→ **WHAT TO PRODUCE**
In your copy, drop the images and return each record exactly as it stands.

(Items from a dataset)
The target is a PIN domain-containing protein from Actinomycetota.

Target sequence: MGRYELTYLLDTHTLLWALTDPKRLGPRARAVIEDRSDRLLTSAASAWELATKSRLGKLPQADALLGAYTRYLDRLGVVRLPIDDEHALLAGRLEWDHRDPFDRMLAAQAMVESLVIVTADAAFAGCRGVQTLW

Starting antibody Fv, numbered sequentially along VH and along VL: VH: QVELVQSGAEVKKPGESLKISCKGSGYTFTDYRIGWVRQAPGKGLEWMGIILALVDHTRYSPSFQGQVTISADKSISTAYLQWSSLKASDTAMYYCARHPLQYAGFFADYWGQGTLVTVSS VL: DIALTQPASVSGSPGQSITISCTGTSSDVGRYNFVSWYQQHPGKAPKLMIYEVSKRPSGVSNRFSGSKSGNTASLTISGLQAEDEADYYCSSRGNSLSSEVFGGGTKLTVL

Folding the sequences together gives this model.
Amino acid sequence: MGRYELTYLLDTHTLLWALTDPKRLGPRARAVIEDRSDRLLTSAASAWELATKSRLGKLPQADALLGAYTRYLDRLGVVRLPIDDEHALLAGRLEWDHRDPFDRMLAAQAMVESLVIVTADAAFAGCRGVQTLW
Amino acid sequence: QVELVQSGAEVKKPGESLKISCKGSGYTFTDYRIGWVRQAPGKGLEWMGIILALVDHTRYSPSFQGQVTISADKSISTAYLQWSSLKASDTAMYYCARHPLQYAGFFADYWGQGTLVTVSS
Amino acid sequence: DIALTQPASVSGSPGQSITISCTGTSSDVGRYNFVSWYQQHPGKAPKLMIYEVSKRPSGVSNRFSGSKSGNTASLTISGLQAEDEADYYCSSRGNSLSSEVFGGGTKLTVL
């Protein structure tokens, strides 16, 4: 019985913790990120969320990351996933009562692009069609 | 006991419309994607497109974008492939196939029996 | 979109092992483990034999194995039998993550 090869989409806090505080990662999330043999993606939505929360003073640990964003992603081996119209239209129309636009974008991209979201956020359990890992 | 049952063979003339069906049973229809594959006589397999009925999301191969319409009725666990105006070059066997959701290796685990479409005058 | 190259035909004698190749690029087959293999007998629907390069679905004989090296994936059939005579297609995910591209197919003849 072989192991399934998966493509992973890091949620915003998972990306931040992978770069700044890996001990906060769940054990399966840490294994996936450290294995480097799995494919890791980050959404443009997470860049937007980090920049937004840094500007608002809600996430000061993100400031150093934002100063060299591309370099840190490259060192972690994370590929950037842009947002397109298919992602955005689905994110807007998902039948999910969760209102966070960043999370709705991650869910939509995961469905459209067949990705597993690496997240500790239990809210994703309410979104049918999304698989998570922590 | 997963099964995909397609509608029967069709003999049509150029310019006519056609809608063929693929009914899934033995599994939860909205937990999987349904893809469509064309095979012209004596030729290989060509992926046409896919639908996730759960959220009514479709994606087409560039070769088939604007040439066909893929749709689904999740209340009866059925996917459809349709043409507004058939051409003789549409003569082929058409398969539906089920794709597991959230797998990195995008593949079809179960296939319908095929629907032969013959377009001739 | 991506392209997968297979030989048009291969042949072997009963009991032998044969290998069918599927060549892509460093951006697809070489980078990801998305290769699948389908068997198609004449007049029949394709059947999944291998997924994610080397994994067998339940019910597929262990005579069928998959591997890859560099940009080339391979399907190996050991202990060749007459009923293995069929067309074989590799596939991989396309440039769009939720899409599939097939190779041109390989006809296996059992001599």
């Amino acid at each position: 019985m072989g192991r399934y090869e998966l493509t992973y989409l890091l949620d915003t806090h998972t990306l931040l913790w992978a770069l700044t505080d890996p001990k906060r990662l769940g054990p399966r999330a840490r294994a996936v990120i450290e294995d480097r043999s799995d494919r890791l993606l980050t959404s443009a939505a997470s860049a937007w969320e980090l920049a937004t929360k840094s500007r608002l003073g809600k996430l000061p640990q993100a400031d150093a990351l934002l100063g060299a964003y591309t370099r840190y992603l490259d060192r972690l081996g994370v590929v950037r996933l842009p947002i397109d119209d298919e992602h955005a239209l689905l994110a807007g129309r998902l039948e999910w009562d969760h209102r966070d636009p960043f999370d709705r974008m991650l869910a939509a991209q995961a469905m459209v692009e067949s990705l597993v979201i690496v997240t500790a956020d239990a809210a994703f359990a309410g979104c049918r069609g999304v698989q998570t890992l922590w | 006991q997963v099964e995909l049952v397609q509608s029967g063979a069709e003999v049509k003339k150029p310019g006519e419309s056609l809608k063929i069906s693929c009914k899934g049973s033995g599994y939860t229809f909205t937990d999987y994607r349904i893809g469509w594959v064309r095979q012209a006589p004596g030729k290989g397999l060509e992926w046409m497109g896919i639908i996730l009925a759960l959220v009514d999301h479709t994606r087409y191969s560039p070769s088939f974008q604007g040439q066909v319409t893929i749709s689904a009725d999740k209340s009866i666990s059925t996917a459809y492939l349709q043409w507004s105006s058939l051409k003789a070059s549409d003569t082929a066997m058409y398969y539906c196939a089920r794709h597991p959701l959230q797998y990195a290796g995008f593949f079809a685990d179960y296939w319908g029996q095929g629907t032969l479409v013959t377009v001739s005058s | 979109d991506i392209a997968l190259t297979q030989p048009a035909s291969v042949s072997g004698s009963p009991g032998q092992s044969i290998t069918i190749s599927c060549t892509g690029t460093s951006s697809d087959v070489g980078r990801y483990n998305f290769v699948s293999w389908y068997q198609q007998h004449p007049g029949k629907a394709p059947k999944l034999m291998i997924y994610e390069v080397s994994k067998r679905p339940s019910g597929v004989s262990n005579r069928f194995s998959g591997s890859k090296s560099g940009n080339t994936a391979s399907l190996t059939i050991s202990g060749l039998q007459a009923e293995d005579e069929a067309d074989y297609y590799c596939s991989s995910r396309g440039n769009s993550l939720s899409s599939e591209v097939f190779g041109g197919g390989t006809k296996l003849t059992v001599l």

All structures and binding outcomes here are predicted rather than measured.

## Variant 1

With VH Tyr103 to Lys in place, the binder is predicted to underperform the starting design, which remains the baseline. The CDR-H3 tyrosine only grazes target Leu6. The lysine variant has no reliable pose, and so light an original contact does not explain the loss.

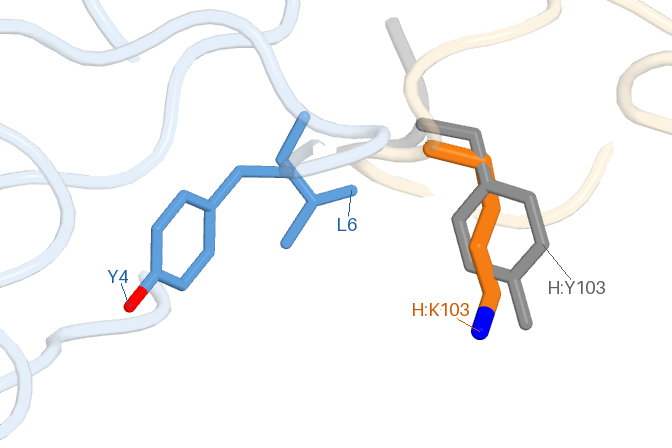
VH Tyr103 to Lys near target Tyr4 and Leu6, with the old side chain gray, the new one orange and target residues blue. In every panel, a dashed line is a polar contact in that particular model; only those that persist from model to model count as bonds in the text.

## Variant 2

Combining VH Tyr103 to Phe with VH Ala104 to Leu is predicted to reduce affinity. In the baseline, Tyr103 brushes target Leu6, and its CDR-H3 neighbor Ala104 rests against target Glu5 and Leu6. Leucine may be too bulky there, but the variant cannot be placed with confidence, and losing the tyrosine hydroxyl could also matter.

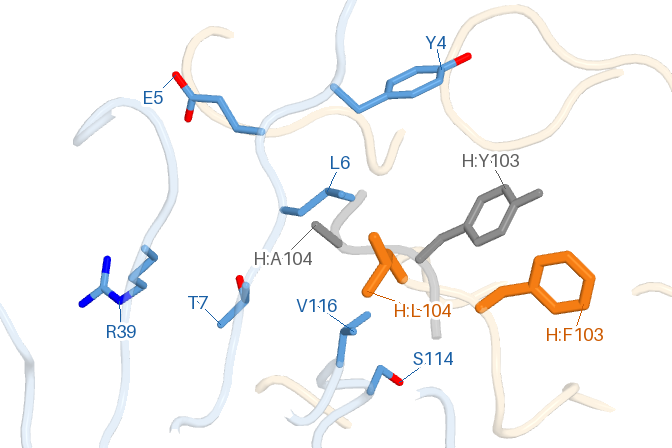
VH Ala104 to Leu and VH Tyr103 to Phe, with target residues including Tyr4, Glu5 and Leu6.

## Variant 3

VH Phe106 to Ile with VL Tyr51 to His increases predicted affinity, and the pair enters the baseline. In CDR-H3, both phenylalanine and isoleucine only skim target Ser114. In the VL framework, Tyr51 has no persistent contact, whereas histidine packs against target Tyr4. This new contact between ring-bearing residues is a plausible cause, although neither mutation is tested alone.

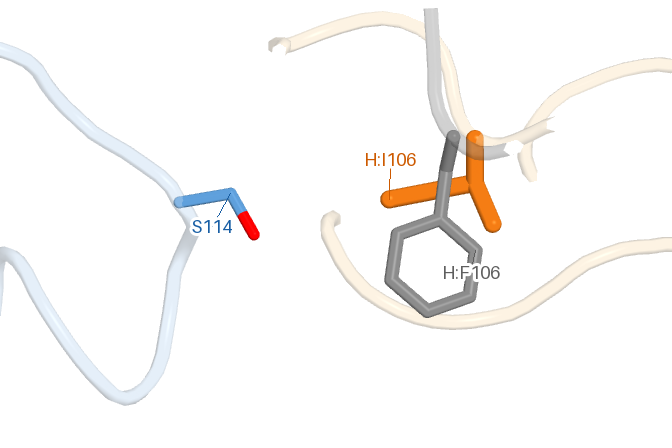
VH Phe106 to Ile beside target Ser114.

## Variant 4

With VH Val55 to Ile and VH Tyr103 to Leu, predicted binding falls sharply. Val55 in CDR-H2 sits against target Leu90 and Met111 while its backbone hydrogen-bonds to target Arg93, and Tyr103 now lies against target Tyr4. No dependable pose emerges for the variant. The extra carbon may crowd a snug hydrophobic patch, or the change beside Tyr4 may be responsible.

→ **SOLUTION BELOW**
The target is a PIN domain-containing protein from Actinomycetota.

Target sequence: MGRYELTYLLDTHTLLWALTDPKRLGPRARAVIEDRSDRLLTSAASAWELATKSRLGKLPQADALLGAYTRYLDRLGVVRLPIDDEHALLAGRLEWDHRDPFDRMLAAQAMVESLVIVTADAAFAGCRGVQTLW

Starting antibody Fv, numbered sequentially along VH and along VL: VH: QVELVQSGAEVKKPGESLKISCKGSGYTFTDYRIGWVRQAPGKGLEWMGIILALVDHTRYSPSFQGQVTISADKSISTAYLQWSSLKASDTAMYYCARHPLQYAGFFADYWGQGTLVTVSS VL: DIALTQPASVSGSPGQSITISCTGTSSDVGRYNFVSWYQQHPGKAPKLMIYEVSKRPSGVSNRFSGSKSGNTASLTISGLQAEDEADYYCSSRGNSLSSEVFGGGTKLTVL

Folding the sequences together gives this model.
Amino acid sequence: MGRYELTYLLDTHTLLWALTDPKRLGPRARAVIEDRSDRLLTSAASAWELATKSRLGKLPQADALLGAYTRYLDRLGVVRLPIDDEHALLAGRLEWDHRDPFDRMLAAQAMVESLVIVTADAAFAGCRGVQTLW
Amino acid sequence: QVELVQSGAEVKKPGESLKISCKGSGYTFTDYRIGWVRQAPGKGLEWMGIILALVDHTRYSPSFQGQVTISADKSISTAYLQWSSLKASDTAMYYCARHPLQYAGFFADYWGQGTLVTVSS
Amino acid sequence: DIALTQPASVSGSPGQSITISCTGTSSDVGRYNFVSWYQQHPGKAPKLMIYEVSKRPSGVSNRFSGSKSGNTASLTISGLQAEDEADYYCSSRGNSLSSEVFGGGTKLTVL
């Protein structure tokens, strides 16, 4: 019985913790990120969320990351996933009562692009069609 | 006991419309994607497109974008492939196939029996 | 979109092992483990034999194995039998993550 090869989409806090505080990662999330043999993606939505929360003073640990964003992603081996119209239209129309636009974008991209979201956020359990890992 | 049952063979003339069906049973229809594959006589397999009925999301191969319409009725666990105006070059066997959701290796685990479409005058 | 190259035909004698190749690029087959293999007998629907390069679905004989090296994936059939005579297609995910591209197919003849 072989192991399934998966493509992973890091949620915003998972990306931040992978770069700044890996001990906060769940054990399966840490294994996936450290294995480097799995494919890791980050959404443009997470860049937007980090920049937004840094500007608002809600996430000061993100400031150093934002100063060299591309370099840190490259060192972690994370590929950037842009947002397109298919992602955005689905994110807007998902039948999910969760209102966070960043999370709705991650869910939509995961469905459209067949990705597993690496997240500790239990809210994703309410979104049918999304698989998570922590 | 997963099964995909397609509608029967069709003999049509150029310019006519056609809608063929693929009914899934033995599994939860909205937990999987349904893809469509064309095979012209004596030729290989060509992926046409896919639908996730759960959220009514479709994606087409560039070769088939604007040439066909893929749709689904999740209340009866059925996917459809349709043409507004058939051409003789549409003569082929058409398969539906089920794709597991959230797998990195995008593949079809179960296939319908095929629907032969013959377009001739 | 991506392209997968297979030989048009291969042949072997009963009991032998044969290998069918599927060549892509460093951006697809070489980078990801998305290769699948389908068997198609004449007049029949394709059947999944291998997924994610080397994994067998339940019910597929262990005579069928998959591997890859560099940009080339391979399907190996050991202990060749007459009923293995069929067309074989590799596939991989396309440039769009939720899409599939097939190779041109390989006809296996059992001599």
């Amino acid at each position: 019985m072989g192991r399934y090869e998966l493509t992973y989409l890091l949620d915003t806090h998972t990306l931040l913790w992978a770069l700044t505080d890996p001990k906060r990662l769940g054990p399966r999330a840490r294994a996936v990120i450290e294995d480097r043999s799995d494919r890791l993606l980050t959404s443009a939505a997470s860049a937007w969320e980090l920049a937004t929360k840094s500007r608002l003073g809600k996430l000061p640990q993100a400031d150093a990351l934002l100063g060299a964003y591309t370099r840190y992603l490259d060192r972690l081996g994370v590929v950037r996933l842009p947002i397109d119209d298919e992602h955005a239209l689905l994110a807007g129309r998902l039948e999910w009562d969760h209102r966070d636009p960043f999370d709705r974008m991650l869910a939509a991209q995961a469905m459209v692009e067949s990705l597993v979201i690496v997240t500790a956020d239990a809210a994703f359990a309410g979104c049918r069609g999304v698989q998570t890992l922590w | 006991q997963v099964e995909l049952v397609q509608s029967g063979a069709e003999v049509k003339k150029p310019g006519e419309s056609l809608k063929i069906s693929c009914k899934g049973s033995g599994y939860t229809f909205t937990d999987y994607r349904i893809g469509w594959v064309r095979q012209a006589p004596g030729k290989g397999l060509e992926w046409m497109g896919i639908i996730l009925a759960l959220v009514d999301h479709t994606r087409y191969s560039p070769s088939f974008q604007g040439q066909v319409t893929i749709s689904a009725d999740k209340s009866i666990s059925t996917a459809y492939l349709q043409w507004s105006s058939l051409k003789a070059s549409d003569t082929a066997m058409y398969y539906c196939a089920r794709h597991p959701l959230q797998y990195a290796g995008f593949f079809a685990d179960y296939w319908g029996q095929g629907t032969l479409v013959t377009v001739s005058s | 979109d991506i392209a997968l190259t297979q030989p048009a035909s291969v042949s072997g004698s009963p009991g032998q092992s044969i290998t069918i190749s599927c060549t892509g690029t460093s951006s697809d087959v070489g980078r990801y483990n998305f290769v699948s293999w389908y068997q198609q007998h004449p007049g029949k629907a394709p059947k999944l034999m291998i997924y994610e390069v080397s994994k067998r679905p339940s019910g597929v004989s262990n005579r069928f194995s998959g591997s890859k090296s560099g940009n080339t994936a391979s399907l190996t059939i050991s202990g060749l039998q007459a009923e293995d005579e069929a067309d074989y297609y590799c596939s991989s995910r396309g440039n769009s993550l939720s899409s599939e591209v097939f190779g041109g197919g390989t006809k296996l003849t059992v001599l």

All structures and binding outcomes here are predicted rather than measured.

## Variant 1

With VH Tyr103 to Lys in place, the binder is predicted to underperform the starting design, which remains the baseline. The CDR-H3 tyrosine only grazes target Leu6. The lysine variant has no reliable pose, and so light an original contact does not explain the loss.

VH Tyr103 to Lys near target Tyr4 and Leu6, with the old side chain gray, the new one orange and target residues blue. In every panel, a dashed line is a polar contact in that particular model; only those that persist from model to model count as bonds in the text.

## Variant 2

Combining VH Tyr103 to Phe with VH Ala104 to Leu is predicted to reduce affinity. In the baseline, Tyr103 brushes target Leu6, and its CDR-H3 neighbor Ala104 rests against target Glu5 and Leu6. Leucine may be too bulky there, but the variant cannot be placed with confidence, and losing the tyrosine hydroxyl could also matter.

VH Ala104 to Leu and VH Tyr103 to Phe, with target residues including Tyr4, Glu5 and Leu6.

## Variant 3

VH Phe106 to Ile with VL Tyr51 to His increases predicted affinity, and the pair enters the baseline. In CDR-H3, both phenylalanine and isoleucine only skim target Ser114. In the VL framework, Tyr51 has no persistent contact, whereas histidine packs against target Tyr4. This new contact between ring-bearing residues is a plausible cause, although neither mutation is tested alone.

VH Phe106 to Ile beside target Ser114.

## Variant 4

With VH Val55 to Ile and VH Tyr103 to Leu, predicted binding falls sharply. Val55 in CDR-H2 sits against target Leu90 and Met111 while its backbone hydrogen-bonds to target Arg93, and Tyr103 now lies against target Tyr4. No dependable pose emerges for the variant. The extra carbon may crowd a snug hydrophobic patch, or the change beside Tyr4 may be responsible.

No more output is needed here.